The other way in which various far-right groups and believers hope to gain ground is by proposing conspiracy theories about the causes and origins of the virus, and to use these narratives to scapegoat groups like immigrants, or minorities or liberals.

However, some are still following the lead set by Donald Trump in the earlier part of the crisis, and remain in denial. On Telegram, the has-been alt-right internet personality Milo Yiannopoulos asked his followers in a poll which was the “biggest hoax of our lifetime: Acid Rain, Climate Change, Satanic Ritual Abuse, Coronavirus”.

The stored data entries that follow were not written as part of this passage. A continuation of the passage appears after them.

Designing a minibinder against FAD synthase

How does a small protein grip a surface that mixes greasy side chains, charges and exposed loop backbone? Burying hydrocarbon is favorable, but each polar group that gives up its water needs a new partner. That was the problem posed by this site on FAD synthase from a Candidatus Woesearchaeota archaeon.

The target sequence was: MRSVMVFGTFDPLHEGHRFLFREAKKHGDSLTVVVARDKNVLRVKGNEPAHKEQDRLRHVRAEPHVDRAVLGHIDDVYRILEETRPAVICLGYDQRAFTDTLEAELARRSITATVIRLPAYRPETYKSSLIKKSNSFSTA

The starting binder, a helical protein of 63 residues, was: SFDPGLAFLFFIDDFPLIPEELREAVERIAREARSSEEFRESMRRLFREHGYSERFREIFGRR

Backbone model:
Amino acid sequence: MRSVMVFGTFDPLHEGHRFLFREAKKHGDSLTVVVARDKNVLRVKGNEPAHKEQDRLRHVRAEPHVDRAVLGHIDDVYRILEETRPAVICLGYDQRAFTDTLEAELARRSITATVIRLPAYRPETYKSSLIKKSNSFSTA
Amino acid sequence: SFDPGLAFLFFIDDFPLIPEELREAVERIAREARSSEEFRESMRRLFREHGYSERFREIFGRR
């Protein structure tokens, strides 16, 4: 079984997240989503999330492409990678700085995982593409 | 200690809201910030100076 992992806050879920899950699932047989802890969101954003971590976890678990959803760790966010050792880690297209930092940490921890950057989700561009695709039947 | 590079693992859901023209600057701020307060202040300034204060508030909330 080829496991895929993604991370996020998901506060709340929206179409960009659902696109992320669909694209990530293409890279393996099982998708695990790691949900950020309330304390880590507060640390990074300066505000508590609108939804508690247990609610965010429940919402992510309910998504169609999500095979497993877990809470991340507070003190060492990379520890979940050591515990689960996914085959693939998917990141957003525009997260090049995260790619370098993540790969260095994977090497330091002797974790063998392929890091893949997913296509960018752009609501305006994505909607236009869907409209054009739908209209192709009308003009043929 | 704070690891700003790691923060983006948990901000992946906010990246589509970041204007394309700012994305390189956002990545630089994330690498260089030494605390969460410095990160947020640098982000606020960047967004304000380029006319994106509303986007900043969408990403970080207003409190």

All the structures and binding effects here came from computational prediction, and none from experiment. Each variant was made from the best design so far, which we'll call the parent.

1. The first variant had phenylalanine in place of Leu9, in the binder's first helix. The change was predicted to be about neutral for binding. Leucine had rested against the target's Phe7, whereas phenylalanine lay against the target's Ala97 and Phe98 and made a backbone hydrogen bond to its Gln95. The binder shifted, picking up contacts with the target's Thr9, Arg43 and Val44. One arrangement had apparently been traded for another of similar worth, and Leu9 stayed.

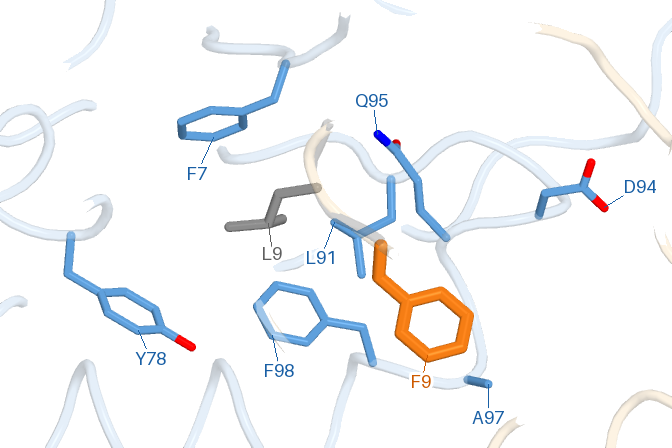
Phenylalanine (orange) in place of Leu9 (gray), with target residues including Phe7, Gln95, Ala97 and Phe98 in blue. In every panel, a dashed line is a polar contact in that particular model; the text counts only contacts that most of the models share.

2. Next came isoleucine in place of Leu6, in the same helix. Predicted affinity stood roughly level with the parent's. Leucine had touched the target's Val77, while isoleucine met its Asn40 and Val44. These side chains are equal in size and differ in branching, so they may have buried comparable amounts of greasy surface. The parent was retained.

Others have more elaborate theories with which to focus their followers’ rage.

Along with his cash-in supplies, Jones has managed to slot coronavirus into his overarching conspiracy theories. Jones – an unwavering Trump supporter – has a neat solution to the problem of taking advantage of the commercial opportunities presented by virus without criticizing Trump’s lackadaisical response. He claims that Covid-19 is a human-made bioweapon, produced by the Chinese government to bring Trump down.

A similar conspiracy theory has made its way into the brains of more mainstream figures. This posits the idea that software mogul Bill Gates and financier and philanthropist George Soros were involved in concocting the virus with the Chinese Communist party.

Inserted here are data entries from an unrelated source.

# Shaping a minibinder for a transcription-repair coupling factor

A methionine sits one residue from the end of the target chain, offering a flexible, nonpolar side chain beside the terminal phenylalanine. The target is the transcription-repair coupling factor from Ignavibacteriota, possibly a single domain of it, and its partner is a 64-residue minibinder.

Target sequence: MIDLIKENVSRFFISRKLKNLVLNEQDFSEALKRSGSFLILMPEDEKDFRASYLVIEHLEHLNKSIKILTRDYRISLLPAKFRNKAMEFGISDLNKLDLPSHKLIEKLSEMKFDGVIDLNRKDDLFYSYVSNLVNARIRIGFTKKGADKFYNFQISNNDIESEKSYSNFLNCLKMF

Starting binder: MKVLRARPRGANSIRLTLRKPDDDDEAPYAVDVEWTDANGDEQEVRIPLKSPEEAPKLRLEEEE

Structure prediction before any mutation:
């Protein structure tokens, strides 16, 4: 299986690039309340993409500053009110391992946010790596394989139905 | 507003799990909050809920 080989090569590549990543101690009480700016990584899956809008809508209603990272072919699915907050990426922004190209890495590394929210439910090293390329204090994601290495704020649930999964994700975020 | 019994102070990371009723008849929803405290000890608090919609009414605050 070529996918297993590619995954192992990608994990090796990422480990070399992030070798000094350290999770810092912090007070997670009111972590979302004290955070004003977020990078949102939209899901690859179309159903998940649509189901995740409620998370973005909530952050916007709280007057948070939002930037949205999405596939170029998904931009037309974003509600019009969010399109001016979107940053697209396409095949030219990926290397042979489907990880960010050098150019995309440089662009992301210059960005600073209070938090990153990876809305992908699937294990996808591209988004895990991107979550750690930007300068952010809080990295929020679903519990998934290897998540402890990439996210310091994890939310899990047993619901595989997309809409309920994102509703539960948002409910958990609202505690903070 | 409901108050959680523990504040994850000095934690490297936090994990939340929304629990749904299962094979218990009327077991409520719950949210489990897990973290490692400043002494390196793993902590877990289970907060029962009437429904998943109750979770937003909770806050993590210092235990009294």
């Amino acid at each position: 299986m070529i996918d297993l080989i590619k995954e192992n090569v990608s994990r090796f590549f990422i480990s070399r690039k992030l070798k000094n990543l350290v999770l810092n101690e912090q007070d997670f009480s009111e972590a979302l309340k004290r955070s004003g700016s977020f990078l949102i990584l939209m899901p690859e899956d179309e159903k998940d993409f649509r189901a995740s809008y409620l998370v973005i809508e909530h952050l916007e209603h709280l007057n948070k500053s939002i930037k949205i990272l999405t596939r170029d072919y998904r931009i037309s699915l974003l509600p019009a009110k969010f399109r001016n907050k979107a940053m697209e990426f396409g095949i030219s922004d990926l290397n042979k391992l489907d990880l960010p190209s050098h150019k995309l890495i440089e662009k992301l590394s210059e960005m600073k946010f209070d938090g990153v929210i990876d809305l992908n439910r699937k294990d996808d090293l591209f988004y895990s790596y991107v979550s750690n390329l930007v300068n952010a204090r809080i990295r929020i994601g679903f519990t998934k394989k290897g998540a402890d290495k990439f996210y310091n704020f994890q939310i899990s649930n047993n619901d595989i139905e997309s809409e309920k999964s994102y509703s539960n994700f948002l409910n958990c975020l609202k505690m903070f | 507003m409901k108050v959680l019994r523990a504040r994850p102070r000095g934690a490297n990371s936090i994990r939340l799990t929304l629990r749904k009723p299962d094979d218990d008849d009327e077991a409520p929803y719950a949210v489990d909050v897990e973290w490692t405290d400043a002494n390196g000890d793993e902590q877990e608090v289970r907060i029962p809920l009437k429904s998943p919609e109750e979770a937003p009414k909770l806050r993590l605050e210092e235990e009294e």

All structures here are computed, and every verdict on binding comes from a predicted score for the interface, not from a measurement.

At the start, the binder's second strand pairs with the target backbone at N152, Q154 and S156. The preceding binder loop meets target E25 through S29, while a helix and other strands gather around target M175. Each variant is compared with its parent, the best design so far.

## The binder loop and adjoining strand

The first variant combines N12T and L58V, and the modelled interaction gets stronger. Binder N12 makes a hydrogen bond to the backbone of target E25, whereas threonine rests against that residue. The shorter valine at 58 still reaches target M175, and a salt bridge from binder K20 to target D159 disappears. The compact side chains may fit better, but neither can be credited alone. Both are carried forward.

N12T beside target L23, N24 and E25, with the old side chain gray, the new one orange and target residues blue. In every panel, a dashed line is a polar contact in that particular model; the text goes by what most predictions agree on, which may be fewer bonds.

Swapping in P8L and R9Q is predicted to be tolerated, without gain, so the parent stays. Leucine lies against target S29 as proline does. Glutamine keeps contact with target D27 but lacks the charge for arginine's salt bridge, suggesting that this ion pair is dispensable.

In a now-deleted tweet on 27 February, the Republican California congressional candidate Joanne Wright wrote: “The Corona virus is a man made virus created in a Wuhan laboratory. Ask @BillGates who financed it.” In another disappeared tweet, she added: “Doesn’t @BillGates finance research at the Wuhan lab where the Corona virus was being created? Isn’t @georgesoros a good friend of Gates?”

As Trump has gradually moved towards an acknowledgment that the virus exists, he has also been leading the charge in scapegoating immigrants and foreigners for spreading the illness. He has repeatedly tweeted throughout early March that the US epidemic would be worse were it not for his administration’s border policies, and called it a “foreign virus”.

Trump sought to apportion blame, then, in a way that furthered his political agenda and has been amplified by his rightwing allies. In that spirit, the Liberty University president and evangelical leader Jerry Falwell Jr – a high-profile backer of Trump – last week aired the theory that coronavirus was a North Korean bioweapon.